Я избавил ее от одежды, когда дошел до ног и того, что между ног, неожиданно почувствовал желание. Почему бы и нет? Самка моей расы, ее можно даже назвать красивой, несмотря на отсутствующую голову. Даже не пришлось снимать то, что когда-то именовалось штанами, мой член благополучно выглянул сквозь одну из многочисленных дыр. Кое как расширив рукой лоно, я затолкал туда свой жаждущий орган.
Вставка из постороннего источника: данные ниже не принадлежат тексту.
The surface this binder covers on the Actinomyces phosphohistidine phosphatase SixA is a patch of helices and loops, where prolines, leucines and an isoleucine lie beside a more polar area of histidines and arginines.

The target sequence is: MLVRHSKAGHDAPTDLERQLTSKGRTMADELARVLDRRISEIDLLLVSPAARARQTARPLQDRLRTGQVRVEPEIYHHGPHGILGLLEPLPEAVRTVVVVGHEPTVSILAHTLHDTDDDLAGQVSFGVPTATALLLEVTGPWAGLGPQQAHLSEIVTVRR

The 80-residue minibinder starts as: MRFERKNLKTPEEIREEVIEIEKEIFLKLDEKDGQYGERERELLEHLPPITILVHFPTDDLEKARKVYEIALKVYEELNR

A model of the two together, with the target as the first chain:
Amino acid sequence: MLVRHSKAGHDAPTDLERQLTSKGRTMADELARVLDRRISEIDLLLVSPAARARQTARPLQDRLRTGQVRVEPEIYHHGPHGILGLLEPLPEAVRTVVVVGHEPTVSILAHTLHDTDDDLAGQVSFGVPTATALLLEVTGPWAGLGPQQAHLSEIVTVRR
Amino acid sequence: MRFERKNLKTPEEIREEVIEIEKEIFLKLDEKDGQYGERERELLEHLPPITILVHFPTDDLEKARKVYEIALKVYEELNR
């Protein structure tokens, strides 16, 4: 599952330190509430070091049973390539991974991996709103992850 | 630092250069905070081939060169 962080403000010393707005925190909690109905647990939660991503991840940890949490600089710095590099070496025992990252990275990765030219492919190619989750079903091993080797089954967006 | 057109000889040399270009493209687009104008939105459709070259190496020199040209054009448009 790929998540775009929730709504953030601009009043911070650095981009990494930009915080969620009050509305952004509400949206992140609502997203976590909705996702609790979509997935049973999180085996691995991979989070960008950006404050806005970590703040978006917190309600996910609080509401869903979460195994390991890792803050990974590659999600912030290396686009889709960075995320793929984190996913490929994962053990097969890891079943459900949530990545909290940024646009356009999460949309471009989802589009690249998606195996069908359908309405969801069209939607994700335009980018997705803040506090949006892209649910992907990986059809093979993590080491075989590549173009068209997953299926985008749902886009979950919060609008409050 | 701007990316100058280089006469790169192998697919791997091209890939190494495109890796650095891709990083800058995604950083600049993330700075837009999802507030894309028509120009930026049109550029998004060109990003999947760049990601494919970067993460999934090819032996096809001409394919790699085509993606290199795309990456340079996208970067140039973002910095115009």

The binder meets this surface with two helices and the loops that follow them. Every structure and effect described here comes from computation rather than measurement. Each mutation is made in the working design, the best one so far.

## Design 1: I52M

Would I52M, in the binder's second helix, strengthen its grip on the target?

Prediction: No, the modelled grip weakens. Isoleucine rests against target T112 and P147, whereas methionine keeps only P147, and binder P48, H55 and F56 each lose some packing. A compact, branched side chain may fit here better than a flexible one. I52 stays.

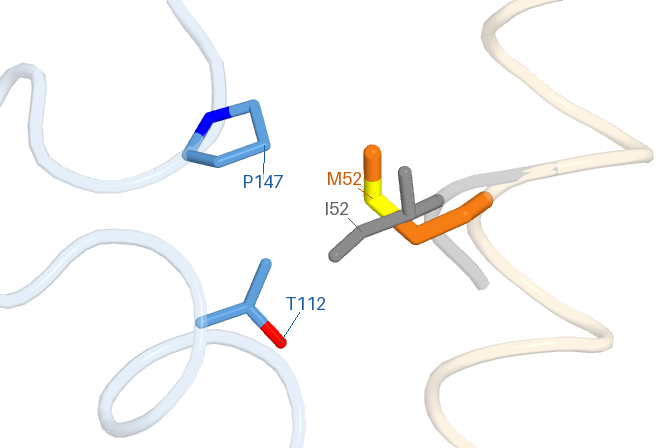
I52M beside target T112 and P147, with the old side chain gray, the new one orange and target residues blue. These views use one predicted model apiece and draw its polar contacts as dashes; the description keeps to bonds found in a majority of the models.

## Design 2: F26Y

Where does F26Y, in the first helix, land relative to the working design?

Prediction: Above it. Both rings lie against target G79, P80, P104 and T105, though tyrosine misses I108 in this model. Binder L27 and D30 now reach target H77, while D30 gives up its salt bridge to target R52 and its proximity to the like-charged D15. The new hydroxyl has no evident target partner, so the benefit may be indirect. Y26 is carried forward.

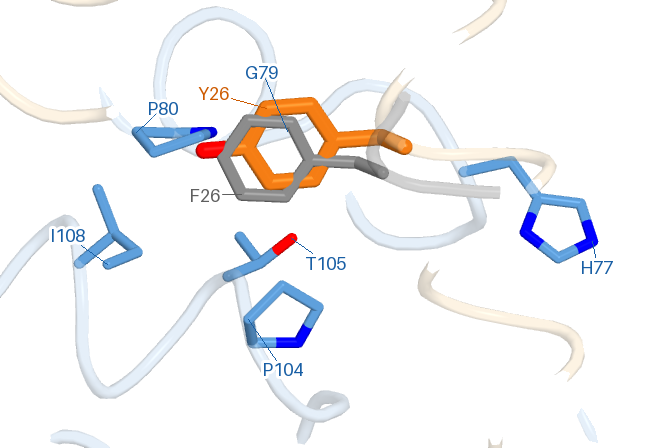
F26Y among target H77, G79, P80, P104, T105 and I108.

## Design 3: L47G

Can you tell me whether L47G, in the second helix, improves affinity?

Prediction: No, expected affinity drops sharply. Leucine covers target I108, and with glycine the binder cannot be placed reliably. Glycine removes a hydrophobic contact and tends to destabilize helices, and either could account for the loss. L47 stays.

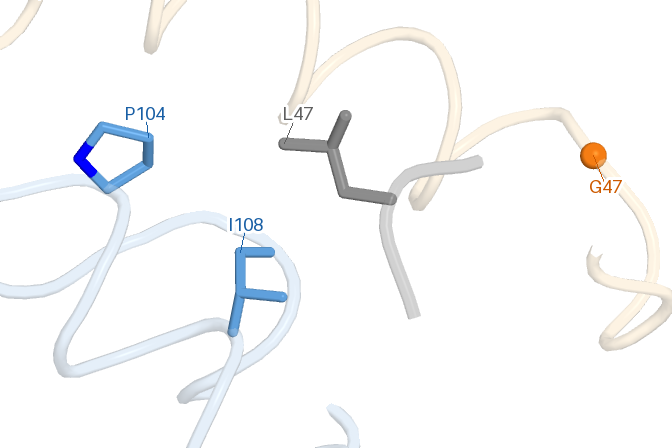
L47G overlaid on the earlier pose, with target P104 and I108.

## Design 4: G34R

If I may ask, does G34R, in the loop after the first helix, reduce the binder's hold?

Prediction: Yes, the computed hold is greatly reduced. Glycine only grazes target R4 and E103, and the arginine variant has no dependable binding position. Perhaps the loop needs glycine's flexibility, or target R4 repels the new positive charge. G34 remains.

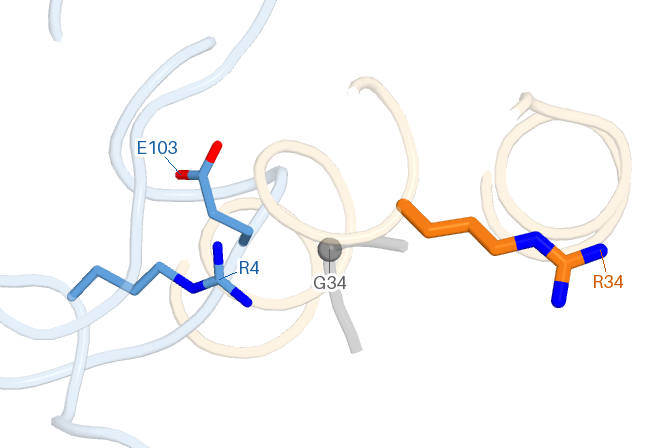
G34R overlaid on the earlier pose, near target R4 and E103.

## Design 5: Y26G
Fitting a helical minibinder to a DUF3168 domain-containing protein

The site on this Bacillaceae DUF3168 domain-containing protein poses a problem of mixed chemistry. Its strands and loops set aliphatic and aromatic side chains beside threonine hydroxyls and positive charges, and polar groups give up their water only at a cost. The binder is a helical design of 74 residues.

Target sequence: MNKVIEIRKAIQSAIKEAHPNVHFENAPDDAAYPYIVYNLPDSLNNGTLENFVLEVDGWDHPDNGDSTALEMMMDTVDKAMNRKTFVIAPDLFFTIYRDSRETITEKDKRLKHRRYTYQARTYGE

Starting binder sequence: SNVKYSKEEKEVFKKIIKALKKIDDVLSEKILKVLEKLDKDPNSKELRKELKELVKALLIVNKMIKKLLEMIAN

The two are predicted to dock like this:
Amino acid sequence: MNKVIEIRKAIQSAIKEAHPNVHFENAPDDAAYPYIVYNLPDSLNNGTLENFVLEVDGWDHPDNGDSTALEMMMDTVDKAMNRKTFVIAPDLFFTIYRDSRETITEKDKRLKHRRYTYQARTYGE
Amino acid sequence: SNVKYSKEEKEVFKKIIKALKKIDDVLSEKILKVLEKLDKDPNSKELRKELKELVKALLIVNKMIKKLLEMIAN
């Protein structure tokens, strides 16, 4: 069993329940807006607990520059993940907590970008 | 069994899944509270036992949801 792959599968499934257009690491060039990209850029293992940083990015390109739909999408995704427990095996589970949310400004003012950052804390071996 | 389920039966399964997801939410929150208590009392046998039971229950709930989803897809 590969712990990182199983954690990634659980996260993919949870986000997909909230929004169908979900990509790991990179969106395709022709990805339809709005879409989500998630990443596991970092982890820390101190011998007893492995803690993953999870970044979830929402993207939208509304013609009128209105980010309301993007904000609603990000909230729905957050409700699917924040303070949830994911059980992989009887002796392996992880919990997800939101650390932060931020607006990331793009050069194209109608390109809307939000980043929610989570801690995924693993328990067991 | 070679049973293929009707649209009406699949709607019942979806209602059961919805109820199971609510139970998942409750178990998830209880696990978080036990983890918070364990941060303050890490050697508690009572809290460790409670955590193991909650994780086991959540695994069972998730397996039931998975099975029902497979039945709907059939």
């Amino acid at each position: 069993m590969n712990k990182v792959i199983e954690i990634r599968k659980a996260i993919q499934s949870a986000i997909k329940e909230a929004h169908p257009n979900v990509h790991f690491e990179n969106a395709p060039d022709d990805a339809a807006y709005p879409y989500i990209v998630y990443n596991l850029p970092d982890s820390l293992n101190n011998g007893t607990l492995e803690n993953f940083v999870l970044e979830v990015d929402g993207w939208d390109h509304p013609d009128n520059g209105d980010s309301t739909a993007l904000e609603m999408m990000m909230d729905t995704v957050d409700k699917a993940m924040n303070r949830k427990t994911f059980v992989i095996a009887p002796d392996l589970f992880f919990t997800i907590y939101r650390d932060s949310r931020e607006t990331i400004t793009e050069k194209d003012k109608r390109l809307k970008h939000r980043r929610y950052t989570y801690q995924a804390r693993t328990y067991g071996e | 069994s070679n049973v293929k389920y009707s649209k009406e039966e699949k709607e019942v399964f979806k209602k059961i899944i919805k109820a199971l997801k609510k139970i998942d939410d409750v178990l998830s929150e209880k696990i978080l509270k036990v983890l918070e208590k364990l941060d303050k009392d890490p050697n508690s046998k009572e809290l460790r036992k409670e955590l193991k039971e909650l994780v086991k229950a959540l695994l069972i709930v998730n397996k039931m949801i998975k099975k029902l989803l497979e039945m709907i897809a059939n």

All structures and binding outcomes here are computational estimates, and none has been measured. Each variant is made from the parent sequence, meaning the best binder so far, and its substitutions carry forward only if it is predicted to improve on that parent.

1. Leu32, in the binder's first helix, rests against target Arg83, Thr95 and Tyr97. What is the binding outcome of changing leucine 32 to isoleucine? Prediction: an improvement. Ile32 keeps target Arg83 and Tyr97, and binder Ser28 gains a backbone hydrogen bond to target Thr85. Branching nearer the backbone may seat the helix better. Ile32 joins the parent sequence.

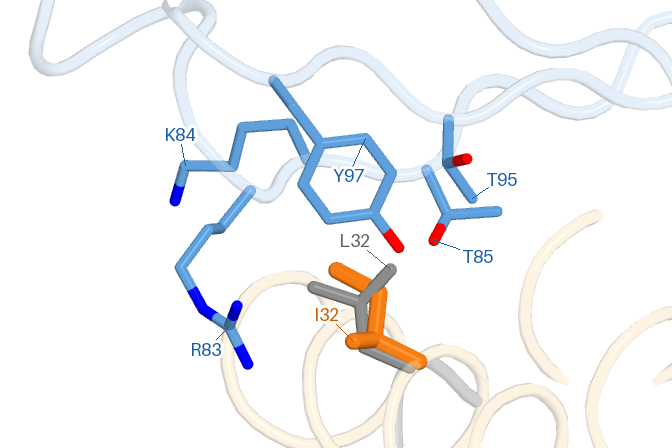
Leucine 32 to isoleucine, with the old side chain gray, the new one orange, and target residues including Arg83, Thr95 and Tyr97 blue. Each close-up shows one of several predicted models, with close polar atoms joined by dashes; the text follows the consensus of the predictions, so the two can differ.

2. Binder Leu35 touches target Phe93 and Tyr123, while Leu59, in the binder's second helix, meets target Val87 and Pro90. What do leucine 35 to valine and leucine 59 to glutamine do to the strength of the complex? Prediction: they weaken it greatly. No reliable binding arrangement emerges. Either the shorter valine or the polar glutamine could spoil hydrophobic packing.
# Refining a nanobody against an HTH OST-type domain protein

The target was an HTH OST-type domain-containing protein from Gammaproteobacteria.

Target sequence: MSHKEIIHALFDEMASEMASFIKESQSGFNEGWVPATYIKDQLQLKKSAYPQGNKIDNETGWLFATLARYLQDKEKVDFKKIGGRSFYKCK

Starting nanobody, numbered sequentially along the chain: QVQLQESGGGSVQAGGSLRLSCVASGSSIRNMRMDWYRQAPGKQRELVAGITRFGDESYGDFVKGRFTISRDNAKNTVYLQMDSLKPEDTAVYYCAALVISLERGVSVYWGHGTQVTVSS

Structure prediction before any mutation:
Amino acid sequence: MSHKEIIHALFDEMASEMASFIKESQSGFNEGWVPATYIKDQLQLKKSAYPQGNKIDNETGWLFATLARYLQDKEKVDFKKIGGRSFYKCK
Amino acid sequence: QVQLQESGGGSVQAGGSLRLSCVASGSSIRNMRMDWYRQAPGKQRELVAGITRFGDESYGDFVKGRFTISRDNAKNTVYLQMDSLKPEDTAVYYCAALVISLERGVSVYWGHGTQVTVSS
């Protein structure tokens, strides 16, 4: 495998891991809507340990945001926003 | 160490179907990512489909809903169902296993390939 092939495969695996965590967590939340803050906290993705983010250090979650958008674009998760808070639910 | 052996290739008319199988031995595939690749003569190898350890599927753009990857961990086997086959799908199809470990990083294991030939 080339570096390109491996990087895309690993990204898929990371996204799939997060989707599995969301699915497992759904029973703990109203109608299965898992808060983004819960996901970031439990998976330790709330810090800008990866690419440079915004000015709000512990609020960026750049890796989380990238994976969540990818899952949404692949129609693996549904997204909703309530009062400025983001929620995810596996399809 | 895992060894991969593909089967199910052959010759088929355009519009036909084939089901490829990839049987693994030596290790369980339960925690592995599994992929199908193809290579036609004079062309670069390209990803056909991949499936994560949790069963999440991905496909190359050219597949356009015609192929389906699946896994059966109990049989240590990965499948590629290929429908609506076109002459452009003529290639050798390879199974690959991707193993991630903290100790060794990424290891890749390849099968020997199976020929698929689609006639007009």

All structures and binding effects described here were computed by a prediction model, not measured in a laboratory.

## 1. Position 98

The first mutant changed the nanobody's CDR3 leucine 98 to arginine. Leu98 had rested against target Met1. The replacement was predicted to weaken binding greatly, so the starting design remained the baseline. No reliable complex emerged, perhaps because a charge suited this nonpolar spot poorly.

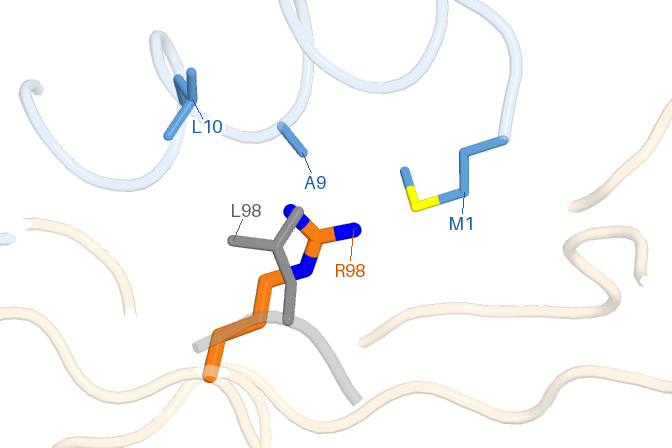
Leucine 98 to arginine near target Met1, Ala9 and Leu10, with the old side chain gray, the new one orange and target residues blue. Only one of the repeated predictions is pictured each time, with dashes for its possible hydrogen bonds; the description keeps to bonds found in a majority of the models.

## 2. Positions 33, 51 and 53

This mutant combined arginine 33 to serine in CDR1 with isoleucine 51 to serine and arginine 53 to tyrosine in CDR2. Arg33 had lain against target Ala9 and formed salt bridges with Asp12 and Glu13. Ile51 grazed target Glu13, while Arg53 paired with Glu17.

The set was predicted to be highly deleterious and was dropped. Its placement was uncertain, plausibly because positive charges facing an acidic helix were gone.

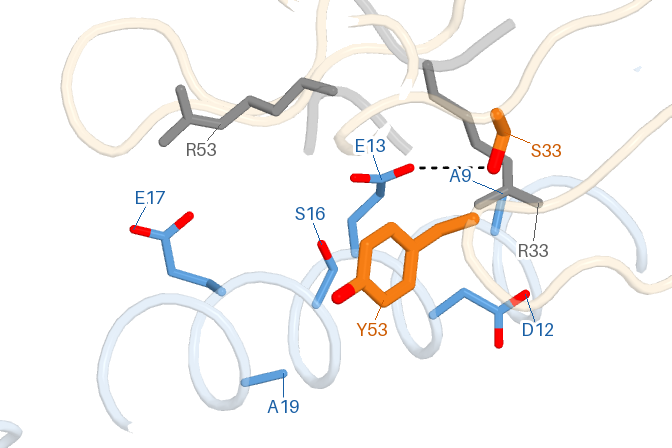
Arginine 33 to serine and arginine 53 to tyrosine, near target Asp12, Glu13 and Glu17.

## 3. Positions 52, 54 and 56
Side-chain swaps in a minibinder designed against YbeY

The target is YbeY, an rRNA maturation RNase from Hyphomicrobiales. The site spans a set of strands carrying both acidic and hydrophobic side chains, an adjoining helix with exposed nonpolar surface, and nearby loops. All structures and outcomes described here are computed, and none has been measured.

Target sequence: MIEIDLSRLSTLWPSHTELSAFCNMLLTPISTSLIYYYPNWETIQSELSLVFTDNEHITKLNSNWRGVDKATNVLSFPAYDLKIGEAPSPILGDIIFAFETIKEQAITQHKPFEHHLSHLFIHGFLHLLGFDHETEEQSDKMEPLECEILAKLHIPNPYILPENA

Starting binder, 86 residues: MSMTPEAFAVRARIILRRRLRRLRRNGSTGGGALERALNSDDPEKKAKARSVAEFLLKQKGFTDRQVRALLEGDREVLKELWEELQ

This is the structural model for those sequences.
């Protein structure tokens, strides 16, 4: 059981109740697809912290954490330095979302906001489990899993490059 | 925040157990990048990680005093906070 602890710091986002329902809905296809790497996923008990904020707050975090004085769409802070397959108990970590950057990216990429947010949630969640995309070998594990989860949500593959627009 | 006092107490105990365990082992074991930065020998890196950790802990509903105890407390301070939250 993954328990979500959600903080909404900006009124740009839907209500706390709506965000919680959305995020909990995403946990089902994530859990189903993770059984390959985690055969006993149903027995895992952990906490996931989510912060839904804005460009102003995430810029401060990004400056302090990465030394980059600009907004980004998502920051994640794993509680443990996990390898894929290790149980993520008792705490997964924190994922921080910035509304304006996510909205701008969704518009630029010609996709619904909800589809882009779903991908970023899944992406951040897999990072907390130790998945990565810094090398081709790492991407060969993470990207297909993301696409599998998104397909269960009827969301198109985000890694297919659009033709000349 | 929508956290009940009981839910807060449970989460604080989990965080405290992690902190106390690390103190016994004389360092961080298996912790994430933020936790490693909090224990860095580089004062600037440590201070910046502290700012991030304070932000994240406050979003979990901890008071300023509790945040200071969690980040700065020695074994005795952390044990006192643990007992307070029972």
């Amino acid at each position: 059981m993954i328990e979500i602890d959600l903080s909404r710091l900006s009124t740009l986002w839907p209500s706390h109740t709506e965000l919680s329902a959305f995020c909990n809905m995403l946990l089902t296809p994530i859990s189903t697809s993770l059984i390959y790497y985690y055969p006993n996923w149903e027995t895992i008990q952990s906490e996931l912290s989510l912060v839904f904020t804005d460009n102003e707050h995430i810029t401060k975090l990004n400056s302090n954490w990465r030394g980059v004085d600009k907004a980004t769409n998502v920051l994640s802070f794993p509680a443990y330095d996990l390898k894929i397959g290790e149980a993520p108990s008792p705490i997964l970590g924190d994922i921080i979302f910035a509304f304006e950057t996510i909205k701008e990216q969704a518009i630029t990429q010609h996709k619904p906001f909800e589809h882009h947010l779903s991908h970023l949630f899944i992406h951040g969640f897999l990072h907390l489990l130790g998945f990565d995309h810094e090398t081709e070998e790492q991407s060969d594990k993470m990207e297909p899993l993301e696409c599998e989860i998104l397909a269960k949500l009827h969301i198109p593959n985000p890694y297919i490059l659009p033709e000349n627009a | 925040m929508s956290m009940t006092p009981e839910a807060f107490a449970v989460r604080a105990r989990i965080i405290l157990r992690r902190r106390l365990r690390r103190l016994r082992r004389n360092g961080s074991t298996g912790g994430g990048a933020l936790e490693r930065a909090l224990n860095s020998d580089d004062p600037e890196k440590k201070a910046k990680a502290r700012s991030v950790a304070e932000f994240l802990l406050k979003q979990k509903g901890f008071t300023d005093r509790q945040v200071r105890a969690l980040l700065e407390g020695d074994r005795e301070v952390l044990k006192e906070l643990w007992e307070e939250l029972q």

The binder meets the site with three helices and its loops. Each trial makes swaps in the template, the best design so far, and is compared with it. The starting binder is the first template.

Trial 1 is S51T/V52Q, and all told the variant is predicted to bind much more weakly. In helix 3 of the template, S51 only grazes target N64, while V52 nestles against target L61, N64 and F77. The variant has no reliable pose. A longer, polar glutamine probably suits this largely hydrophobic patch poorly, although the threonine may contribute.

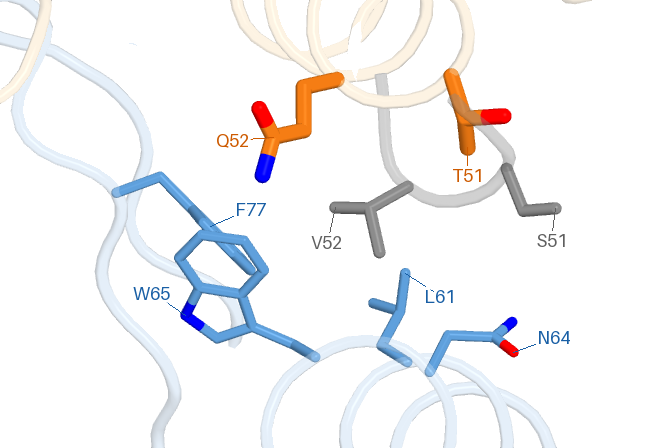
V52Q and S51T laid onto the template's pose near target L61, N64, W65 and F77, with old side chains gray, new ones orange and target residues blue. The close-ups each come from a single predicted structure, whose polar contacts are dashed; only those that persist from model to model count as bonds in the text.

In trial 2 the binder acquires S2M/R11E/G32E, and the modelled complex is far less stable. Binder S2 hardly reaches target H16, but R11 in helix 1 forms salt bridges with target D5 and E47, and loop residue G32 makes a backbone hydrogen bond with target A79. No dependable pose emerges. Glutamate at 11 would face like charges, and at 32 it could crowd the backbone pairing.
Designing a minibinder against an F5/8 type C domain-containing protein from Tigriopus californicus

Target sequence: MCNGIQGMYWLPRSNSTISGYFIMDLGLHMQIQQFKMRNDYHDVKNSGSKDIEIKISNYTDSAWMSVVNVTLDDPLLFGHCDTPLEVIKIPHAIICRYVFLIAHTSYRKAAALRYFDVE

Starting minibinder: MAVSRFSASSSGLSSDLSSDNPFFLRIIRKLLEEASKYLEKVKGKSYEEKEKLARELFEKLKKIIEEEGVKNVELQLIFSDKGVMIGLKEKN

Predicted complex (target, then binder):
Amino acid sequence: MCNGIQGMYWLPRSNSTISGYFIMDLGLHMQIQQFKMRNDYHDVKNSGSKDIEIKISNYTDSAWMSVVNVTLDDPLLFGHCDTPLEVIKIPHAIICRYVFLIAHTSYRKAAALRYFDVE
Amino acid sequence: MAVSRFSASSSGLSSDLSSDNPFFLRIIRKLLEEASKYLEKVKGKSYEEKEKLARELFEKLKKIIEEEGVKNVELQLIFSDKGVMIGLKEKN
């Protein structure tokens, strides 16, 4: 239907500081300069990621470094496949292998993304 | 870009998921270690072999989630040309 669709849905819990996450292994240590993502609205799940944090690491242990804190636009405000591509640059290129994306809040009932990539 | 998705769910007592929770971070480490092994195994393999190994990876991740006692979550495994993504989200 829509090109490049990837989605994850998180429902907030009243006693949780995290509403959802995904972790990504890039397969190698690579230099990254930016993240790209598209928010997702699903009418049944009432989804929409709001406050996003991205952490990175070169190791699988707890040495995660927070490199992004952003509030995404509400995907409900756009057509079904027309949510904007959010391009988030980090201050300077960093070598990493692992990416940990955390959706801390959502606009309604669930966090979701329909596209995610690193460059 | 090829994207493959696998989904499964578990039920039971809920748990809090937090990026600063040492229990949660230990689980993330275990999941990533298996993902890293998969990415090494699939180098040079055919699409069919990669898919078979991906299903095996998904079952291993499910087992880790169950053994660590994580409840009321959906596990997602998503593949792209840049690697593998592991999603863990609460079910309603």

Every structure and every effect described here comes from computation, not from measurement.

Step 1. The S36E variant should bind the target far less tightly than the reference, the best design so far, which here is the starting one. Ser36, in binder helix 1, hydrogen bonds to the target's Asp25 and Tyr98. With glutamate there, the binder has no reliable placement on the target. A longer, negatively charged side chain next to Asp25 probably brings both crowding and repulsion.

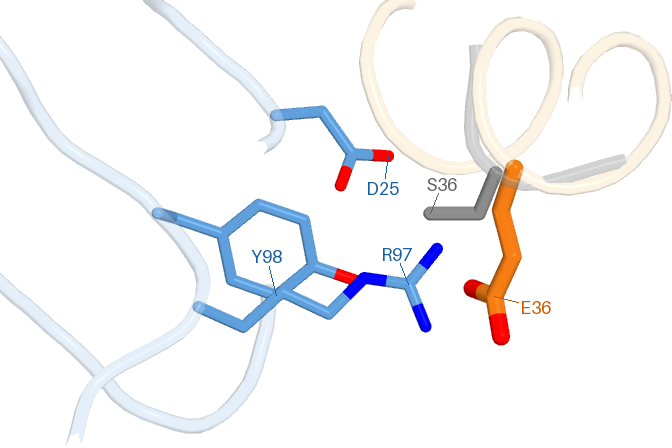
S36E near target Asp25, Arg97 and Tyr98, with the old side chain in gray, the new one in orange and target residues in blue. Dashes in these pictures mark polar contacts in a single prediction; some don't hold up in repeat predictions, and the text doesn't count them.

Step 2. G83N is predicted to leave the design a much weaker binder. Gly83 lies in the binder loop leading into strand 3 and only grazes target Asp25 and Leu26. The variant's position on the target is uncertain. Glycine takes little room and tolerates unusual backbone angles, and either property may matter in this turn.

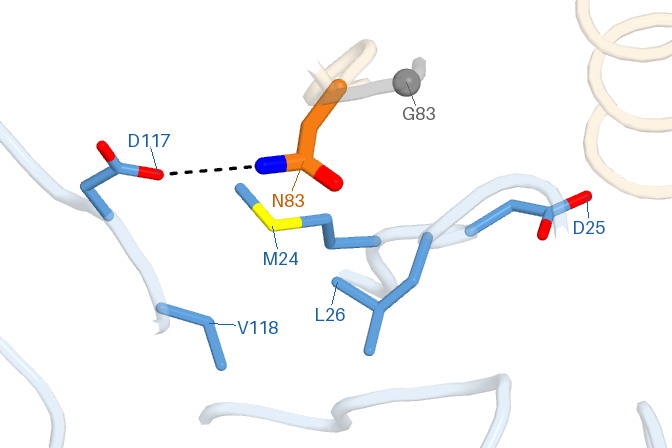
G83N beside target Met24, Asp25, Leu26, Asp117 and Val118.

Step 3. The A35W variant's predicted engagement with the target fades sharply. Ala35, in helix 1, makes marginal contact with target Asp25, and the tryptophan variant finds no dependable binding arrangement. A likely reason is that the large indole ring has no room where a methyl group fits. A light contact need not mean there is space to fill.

Ерзал по ней, яростно рычал, иногда вгрызался зубами в желанную плоть и продолжал прерванную трапезу. В исступлении не замечал ничего, того, что не одного меня привлекает запах свежей крови... Не животных следовало бояться, не водятся нынче львы и гиены, нет даже шакалов и волков. Но есть кое-кто похуже любого зверя...
Меня схватили за ноги и отшвырнули прочь. Могли убить с легкостью, только зачем?.. Двое здоровых мужиков, они тоже были голодны, поэтому сначала огрызли по кусочку. Я вскочил и бросился на них, спасая свою добычу.
Меня отшвырнули ударом ноги. Потом они удалились, почти бегом и забрали с собой труп. Боялись не меня, из темноты раздавались новые крики и вой, сверкали чьи-то глаза. Потом явились опоздавшие...
Трое или четверо придавили меня к земле, кромсая тело зубами и когтями. Теряя сознание, я увидел блеск факелов - дикие у костра услышали крики, и пришли отогнать хищников от деревни. Мои мучители разбежались, один какое-то время пытался умыкнуть и добычу, не замечая, что она прикована к колодцу.
Когда огонь поднесли ближе, я уже был далеко оттуда, хотя тело продолжало дергаться.